Правда, отведав знаменитую запеченную свинью, она не пришла от нее в восторг, но охотно попробовала другие местные блюда, которые предлагались на луау. А после некоторых уговоров Кена она также согласилась вместе еще с несколькими туристами узнать прелесть хулы. Тот маршрут, который предложил ей на два своих выходных дня Кен, оказался чрезвычайно интересным, хотя и отнял у девушки едва ли не все силы. Они обошли столицу — побывали в особняке губернатора, посетили епископский музей, считающийся старейшим на Гавайских островах (был открыт в 1889 году), с удовольствием посмотрели выступления полинезийских танцоров, много смеялись и, аплодируя, практически отбили себе ладони. Также они отдали дань уважения морякам американского флота в мемориале на борту «Аризоны», пришвартованной в Перл Харбор.
И это еще не все. Память Фриско прямо-таки распухла от обилия увиденного, от массы звуков, от невероятного обилия красот.
В этот вечер Кен вновь решил повести ее в один из малоизвестных туристам ресторанчиков. На ужин они ели нежнейшее филе копченой рыбы, рис, хрустевшие на зубах листья салата, фрукты и запивали все это тонкого букета белым вином. По возвращении в отель Кен предложил немного прогуляться по пляжу.
Вечер выдался просто на удивление.
— Спасибо тебе огромное, — произнесла Фриско с легким вздохом сожаления, должным означать, что все хорошее, увы, рано или поздно заканчивается.

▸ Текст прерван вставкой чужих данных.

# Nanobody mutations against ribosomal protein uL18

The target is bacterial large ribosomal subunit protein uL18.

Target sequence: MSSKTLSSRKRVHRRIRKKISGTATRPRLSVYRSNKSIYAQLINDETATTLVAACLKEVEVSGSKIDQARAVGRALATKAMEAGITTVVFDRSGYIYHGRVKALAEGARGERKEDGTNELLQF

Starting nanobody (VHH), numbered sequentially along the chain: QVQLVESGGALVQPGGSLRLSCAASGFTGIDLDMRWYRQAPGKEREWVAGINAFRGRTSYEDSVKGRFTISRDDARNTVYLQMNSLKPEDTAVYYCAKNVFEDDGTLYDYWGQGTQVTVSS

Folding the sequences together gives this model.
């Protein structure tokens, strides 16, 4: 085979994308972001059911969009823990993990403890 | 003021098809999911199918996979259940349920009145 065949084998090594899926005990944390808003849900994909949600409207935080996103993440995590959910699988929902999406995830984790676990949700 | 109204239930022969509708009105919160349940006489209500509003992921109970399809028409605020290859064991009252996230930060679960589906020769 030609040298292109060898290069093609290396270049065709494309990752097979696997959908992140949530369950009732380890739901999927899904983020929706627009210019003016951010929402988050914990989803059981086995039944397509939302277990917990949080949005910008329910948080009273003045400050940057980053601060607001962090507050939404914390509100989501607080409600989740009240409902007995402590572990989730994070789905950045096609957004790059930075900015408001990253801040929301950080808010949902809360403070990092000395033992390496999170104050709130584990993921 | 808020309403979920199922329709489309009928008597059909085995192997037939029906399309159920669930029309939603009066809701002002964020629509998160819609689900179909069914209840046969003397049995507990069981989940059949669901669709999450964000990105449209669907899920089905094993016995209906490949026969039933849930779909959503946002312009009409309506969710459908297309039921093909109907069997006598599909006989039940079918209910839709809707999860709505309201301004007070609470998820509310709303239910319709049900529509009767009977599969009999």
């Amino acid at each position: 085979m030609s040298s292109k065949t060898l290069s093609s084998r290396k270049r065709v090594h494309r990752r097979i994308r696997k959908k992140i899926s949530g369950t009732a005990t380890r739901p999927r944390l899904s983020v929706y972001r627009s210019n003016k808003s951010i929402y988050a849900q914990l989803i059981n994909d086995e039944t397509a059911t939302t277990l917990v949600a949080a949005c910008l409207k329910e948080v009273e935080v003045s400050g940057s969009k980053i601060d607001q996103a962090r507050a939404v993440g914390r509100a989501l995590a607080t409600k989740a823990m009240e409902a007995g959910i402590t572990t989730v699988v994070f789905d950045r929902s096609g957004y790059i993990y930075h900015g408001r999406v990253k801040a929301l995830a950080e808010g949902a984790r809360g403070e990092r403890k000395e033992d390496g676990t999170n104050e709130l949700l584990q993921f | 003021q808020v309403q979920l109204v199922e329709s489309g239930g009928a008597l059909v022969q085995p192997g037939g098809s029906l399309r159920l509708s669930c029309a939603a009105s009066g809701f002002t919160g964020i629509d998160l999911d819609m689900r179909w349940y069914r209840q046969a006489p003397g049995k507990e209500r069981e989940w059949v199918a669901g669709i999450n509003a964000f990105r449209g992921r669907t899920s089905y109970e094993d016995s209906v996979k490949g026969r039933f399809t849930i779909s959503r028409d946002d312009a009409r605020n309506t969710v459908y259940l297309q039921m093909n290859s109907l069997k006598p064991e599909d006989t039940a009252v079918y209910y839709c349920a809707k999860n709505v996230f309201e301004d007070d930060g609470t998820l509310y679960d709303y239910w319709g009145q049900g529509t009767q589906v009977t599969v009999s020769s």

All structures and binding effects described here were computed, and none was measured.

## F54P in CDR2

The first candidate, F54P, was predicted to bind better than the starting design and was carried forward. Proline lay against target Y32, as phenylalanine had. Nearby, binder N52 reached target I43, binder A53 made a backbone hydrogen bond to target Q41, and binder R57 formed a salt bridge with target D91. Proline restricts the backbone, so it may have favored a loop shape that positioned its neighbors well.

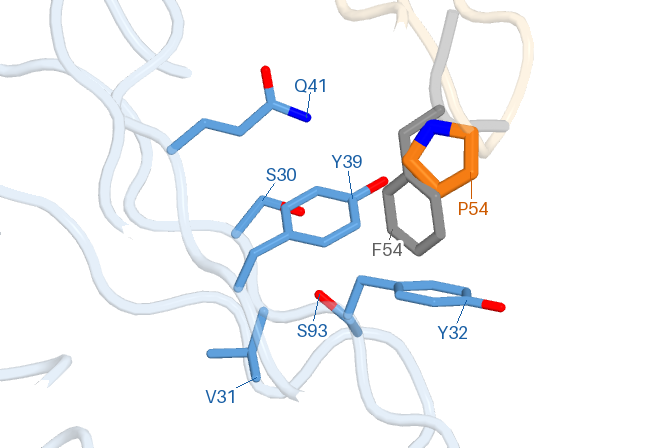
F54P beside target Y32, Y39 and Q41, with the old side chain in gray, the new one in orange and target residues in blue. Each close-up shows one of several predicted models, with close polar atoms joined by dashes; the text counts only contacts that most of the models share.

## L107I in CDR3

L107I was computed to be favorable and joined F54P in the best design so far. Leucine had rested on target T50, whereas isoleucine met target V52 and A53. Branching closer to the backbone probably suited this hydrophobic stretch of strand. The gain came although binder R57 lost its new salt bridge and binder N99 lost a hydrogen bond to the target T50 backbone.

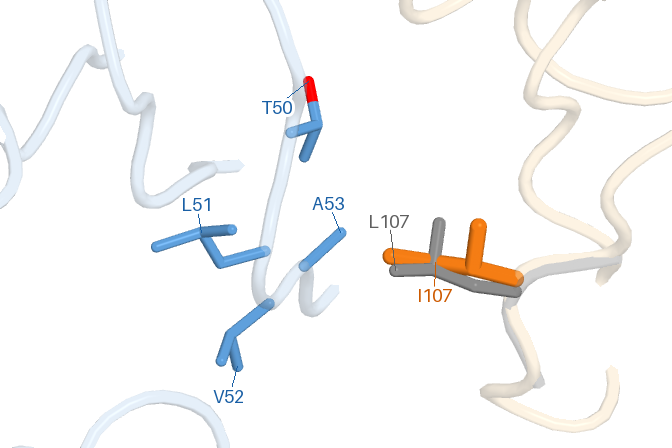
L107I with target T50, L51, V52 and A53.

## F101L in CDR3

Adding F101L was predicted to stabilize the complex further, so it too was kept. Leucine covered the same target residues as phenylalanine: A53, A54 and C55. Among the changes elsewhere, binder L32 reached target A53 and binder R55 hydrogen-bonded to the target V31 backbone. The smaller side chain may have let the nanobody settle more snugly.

— О чем речь… — Кен обернулся к ней, и в лунном свете лицо его показалось Фриско мертвенно бледным. — Но это еще не все сюрпризы. — Улыбнувшись, он наклонился к ней.
Фриско непроизвольно сжала кожаные ремешки сандалий, которые держала в руках. Он намеревался поцеловать ее, и она заранее догадалась о его намерении. Собственно, она и думала, что так произойдет. Она ждала этого поцелуя всякий раз, когда они поздними вечерами расставались, чтобы порознь провести очередную ночь.

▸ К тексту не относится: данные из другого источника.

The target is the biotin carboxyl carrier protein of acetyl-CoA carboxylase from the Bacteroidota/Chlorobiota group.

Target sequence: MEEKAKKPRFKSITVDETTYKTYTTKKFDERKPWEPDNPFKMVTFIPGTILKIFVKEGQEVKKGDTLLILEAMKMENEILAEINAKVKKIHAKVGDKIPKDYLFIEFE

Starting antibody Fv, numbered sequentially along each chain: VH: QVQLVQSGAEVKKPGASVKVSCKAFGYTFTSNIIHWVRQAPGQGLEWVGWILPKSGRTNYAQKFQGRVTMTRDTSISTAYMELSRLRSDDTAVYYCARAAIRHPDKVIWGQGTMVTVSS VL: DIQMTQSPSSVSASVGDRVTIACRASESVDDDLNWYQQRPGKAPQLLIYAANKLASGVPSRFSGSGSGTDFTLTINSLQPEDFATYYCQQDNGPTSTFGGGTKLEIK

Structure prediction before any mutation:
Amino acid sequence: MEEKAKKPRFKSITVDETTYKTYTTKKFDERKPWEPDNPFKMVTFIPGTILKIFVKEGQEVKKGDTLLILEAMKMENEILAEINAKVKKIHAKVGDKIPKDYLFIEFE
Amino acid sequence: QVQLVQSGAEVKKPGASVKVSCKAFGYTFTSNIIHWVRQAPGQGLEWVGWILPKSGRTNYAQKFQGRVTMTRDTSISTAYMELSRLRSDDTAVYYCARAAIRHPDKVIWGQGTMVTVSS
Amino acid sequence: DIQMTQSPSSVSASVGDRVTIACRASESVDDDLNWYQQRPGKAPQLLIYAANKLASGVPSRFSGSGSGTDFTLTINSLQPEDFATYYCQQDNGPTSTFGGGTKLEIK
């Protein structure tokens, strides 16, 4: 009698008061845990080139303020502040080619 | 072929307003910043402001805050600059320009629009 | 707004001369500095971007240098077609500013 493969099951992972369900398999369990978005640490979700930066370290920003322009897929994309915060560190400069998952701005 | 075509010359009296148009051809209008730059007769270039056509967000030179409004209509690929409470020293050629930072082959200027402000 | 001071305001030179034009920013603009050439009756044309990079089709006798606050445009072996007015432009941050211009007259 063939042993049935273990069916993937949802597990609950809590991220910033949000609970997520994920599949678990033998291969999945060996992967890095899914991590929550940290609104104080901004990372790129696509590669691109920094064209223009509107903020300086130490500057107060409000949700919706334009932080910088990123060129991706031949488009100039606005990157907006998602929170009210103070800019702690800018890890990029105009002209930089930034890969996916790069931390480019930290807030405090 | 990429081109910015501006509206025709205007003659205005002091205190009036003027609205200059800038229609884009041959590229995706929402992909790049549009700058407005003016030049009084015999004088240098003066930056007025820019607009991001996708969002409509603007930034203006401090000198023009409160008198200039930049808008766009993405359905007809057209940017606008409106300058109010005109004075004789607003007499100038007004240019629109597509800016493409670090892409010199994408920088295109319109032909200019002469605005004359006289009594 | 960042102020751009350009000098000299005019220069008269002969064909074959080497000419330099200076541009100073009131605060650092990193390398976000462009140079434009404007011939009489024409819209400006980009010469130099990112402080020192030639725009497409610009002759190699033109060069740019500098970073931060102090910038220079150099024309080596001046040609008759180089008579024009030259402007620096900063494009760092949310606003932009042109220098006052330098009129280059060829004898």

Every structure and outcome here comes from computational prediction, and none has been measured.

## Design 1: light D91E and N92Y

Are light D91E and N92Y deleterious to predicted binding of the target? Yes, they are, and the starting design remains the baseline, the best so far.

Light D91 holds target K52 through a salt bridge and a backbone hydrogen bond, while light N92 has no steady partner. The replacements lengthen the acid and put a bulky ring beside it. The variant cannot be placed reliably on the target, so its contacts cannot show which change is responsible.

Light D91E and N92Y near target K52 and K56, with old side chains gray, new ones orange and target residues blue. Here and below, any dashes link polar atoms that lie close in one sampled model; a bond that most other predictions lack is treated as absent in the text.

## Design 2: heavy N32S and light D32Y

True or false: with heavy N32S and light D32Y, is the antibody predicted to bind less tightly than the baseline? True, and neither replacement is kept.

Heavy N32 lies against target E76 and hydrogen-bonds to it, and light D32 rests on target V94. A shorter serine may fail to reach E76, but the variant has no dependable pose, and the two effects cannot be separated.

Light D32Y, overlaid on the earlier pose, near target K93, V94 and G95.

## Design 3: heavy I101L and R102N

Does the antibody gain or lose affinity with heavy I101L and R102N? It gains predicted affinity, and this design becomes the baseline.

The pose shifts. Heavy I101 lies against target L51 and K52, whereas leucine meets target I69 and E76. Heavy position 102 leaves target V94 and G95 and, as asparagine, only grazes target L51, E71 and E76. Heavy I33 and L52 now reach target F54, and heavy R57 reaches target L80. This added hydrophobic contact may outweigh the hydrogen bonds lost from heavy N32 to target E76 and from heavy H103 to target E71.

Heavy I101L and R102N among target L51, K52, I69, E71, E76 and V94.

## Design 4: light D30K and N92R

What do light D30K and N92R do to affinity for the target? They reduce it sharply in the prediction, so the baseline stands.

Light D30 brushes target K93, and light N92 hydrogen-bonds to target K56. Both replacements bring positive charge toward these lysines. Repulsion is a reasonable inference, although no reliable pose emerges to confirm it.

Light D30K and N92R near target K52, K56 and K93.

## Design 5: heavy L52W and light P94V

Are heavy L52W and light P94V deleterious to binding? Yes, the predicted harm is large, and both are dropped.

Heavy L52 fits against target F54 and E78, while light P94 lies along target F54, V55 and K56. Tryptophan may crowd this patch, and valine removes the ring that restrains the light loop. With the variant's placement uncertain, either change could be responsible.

— Кен, я… — Голос изменил ей, она переложила одну сандалию в другую руку и свободной ладонью слегка уперлась ему в грудь.
Кен замер. Губы его застыли в нескольких дюймах от ее губ. В напряженных темных глазах было ожидание.
— Я хочу поцеловать тебя, Фриско, — прошептал он. — Я хочу этого с тех самых пор, как ты впервые переступила порог отеля, такая усталая, разбитая и вместе с тем желанная. — Его губы растянулись в насмешливую улыбку. — И потом, грех не воспользоваться такой располагающей обстановкой.